What is required
Return exactly the listing's lines, from its first line to the line holding "The target is a GFA", ends included.

┌──

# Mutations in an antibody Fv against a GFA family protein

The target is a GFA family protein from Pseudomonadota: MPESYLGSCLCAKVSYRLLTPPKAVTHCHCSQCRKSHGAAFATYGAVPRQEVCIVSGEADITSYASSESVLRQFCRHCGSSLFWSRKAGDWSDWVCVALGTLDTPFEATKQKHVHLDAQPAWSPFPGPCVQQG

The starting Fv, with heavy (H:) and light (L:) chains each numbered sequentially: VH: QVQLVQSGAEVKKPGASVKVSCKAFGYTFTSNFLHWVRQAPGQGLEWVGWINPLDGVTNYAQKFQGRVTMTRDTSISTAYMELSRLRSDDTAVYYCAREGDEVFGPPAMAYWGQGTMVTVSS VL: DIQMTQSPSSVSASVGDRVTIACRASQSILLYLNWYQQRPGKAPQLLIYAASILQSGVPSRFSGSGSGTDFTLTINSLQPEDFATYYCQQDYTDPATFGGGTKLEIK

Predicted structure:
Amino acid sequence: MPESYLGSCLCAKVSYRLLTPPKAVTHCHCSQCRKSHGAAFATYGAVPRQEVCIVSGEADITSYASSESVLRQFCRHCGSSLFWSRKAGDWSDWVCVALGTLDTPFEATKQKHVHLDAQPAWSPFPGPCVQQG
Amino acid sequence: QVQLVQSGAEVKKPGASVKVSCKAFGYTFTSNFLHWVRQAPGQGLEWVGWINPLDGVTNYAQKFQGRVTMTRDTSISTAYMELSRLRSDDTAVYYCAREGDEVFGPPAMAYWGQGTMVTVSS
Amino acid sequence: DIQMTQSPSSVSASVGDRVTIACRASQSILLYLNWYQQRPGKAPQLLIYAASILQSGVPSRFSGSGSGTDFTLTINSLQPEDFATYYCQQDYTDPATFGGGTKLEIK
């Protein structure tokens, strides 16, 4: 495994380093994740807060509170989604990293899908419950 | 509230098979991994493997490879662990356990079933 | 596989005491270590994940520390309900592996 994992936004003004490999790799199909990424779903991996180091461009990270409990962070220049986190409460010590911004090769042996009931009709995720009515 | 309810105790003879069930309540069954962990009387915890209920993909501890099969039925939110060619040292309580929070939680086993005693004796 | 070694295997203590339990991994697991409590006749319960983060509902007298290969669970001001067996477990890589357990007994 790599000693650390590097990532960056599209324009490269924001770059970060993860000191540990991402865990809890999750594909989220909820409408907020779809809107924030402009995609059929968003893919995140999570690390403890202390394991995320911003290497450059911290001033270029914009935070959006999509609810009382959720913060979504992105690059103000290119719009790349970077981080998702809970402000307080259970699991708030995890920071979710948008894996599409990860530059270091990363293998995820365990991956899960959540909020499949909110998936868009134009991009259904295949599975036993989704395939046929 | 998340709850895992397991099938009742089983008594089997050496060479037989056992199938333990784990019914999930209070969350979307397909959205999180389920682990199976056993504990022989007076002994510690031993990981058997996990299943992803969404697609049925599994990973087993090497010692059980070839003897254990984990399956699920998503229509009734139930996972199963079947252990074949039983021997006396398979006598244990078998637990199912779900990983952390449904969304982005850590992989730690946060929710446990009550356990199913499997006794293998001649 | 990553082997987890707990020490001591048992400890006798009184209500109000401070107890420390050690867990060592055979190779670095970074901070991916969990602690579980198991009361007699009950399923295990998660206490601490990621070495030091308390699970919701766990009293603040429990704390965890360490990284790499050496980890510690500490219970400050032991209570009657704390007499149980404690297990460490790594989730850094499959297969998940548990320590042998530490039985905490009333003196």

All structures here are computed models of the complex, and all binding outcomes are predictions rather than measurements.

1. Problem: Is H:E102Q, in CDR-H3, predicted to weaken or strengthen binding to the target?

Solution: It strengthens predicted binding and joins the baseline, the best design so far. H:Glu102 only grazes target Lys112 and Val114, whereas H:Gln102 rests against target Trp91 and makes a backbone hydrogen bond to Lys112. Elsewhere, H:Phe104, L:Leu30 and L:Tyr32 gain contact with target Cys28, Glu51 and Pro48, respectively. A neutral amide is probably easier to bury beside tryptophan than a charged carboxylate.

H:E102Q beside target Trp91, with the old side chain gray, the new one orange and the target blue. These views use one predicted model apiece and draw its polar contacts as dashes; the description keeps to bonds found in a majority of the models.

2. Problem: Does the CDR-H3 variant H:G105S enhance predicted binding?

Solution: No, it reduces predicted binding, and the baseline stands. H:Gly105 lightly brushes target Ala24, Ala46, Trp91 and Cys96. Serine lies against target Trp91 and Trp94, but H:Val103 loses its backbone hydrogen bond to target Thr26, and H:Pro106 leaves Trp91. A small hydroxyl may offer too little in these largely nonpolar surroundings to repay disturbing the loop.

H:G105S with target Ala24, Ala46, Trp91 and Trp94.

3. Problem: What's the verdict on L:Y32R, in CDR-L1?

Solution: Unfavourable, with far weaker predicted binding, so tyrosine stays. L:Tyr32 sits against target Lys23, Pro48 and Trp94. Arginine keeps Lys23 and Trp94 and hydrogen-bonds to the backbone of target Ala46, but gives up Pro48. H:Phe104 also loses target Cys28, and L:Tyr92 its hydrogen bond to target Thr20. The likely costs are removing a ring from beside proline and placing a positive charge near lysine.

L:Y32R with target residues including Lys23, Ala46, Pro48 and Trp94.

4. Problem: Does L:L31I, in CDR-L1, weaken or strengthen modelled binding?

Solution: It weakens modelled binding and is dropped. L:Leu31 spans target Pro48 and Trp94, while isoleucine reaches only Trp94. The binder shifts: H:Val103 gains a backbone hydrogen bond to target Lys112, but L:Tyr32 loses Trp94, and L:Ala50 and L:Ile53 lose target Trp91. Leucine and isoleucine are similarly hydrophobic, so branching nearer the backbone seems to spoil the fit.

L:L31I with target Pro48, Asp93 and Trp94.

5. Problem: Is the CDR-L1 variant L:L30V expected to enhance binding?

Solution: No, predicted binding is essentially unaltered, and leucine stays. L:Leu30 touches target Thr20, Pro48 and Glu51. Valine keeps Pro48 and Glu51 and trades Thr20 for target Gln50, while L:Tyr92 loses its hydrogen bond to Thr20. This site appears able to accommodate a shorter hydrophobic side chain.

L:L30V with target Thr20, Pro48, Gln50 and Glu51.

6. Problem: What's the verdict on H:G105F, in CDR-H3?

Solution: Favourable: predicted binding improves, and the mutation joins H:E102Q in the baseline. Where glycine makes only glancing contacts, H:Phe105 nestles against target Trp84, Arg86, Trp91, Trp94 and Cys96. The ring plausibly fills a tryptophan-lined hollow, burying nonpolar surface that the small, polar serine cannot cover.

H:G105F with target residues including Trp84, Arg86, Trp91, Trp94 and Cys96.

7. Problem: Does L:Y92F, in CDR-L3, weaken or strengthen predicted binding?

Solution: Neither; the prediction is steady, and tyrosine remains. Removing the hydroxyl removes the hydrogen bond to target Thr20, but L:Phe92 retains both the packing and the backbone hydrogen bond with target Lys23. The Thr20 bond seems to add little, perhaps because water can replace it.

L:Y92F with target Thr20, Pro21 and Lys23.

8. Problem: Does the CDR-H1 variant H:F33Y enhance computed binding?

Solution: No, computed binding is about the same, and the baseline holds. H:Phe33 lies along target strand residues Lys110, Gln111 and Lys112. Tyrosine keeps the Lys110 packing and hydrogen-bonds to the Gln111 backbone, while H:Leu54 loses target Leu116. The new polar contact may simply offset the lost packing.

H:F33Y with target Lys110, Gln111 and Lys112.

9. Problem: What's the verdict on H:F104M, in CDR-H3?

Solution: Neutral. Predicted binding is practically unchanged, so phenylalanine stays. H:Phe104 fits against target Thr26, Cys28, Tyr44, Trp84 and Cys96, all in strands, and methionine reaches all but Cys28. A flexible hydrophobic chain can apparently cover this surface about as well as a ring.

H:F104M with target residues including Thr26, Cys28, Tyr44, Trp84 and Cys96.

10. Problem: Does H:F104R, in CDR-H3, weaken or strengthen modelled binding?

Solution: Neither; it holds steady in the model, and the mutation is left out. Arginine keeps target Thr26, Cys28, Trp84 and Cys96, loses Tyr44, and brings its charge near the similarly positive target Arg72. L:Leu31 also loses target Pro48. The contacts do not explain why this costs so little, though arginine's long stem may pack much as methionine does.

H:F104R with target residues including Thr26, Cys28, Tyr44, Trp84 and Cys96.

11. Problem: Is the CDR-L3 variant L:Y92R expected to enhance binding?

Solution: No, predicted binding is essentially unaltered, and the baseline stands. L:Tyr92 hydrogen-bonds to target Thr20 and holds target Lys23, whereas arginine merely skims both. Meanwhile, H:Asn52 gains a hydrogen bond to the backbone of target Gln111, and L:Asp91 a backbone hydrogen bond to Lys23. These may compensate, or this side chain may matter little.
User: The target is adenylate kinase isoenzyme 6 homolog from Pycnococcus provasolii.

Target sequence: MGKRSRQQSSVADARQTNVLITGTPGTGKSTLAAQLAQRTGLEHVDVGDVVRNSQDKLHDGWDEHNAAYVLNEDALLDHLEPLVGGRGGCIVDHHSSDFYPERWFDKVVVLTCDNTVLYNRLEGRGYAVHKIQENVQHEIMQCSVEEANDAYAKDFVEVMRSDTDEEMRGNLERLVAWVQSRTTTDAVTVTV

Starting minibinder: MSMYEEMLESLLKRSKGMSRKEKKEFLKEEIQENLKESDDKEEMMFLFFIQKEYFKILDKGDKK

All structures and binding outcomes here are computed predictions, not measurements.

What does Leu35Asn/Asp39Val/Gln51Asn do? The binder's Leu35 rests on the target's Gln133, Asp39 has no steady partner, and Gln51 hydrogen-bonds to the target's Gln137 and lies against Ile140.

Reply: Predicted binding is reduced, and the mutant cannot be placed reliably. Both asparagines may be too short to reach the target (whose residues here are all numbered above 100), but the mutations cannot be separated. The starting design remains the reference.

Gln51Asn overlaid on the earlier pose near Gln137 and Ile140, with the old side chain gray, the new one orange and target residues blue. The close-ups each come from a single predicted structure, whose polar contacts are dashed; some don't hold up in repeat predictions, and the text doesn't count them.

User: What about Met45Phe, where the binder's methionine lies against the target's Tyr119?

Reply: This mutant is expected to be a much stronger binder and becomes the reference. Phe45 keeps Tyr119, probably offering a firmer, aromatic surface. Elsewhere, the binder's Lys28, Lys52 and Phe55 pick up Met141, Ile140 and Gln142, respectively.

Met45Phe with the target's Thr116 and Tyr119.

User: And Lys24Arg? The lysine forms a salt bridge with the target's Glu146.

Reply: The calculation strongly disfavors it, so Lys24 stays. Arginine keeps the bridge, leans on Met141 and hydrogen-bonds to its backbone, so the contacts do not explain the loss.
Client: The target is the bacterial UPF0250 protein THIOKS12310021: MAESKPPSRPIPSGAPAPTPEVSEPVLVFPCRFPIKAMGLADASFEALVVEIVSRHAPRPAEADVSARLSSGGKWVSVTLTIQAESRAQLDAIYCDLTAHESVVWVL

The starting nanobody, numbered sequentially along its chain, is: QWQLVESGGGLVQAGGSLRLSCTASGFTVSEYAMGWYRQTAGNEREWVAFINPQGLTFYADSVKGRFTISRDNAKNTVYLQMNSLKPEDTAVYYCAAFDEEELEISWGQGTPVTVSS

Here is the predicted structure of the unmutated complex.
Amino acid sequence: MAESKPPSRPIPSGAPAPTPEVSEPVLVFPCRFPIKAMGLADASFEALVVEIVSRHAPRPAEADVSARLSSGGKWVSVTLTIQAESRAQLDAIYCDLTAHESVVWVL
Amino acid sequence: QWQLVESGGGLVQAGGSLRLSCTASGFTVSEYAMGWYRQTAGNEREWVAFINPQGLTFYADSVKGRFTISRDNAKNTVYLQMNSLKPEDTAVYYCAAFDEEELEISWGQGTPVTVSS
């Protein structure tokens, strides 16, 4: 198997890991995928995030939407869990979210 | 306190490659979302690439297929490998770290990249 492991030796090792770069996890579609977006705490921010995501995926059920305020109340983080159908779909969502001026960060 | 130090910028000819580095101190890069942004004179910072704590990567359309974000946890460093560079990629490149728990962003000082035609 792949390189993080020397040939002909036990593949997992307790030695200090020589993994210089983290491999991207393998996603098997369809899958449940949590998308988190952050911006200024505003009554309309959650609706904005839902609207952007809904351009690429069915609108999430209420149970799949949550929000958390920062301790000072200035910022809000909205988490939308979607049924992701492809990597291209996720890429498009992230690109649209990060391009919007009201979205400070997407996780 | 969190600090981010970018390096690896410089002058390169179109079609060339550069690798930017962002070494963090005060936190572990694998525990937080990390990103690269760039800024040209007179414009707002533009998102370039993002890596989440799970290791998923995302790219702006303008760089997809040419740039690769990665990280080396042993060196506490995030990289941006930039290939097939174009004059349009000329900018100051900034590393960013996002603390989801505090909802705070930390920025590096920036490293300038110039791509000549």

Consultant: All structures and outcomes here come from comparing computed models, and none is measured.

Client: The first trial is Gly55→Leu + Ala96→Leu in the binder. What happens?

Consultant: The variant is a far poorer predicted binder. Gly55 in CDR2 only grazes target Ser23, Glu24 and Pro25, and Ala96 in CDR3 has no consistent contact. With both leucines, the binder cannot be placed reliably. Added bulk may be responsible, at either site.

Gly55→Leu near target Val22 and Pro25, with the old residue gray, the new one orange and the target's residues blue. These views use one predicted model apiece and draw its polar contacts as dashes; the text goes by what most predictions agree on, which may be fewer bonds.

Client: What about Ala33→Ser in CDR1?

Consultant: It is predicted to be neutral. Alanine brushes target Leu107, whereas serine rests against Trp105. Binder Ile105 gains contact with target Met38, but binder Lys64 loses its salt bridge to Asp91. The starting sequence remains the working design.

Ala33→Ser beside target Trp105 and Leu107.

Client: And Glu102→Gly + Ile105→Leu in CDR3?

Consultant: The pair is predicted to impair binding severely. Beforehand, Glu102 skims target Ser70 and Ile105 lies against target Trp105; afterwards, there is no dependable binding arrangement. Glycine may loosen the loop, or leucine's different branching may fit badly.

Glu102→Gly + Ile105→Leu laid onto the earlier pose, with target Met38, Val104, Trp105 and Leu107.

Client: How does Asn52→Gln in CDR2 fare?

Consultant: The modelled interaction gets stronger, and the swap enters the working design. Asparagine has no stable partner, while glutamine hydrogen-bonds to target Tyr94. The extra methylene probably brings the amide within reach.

└──

Response box
# Mutations in an antibody Fv against a GFA family protein

The target is a GFA family protein from Pseudomonadota: MPESYLGSCLCAKVSYRLLTPPKAVTHCHCSQCRKSHGAAFATYGAVPRQEVCIVSGEADITSYASSESVLRQFCRHCGSSLFWSRKAGDWSDWVCVALGTLDTPFEATKQKHVHLDAQPAWSPFPGPCVQQG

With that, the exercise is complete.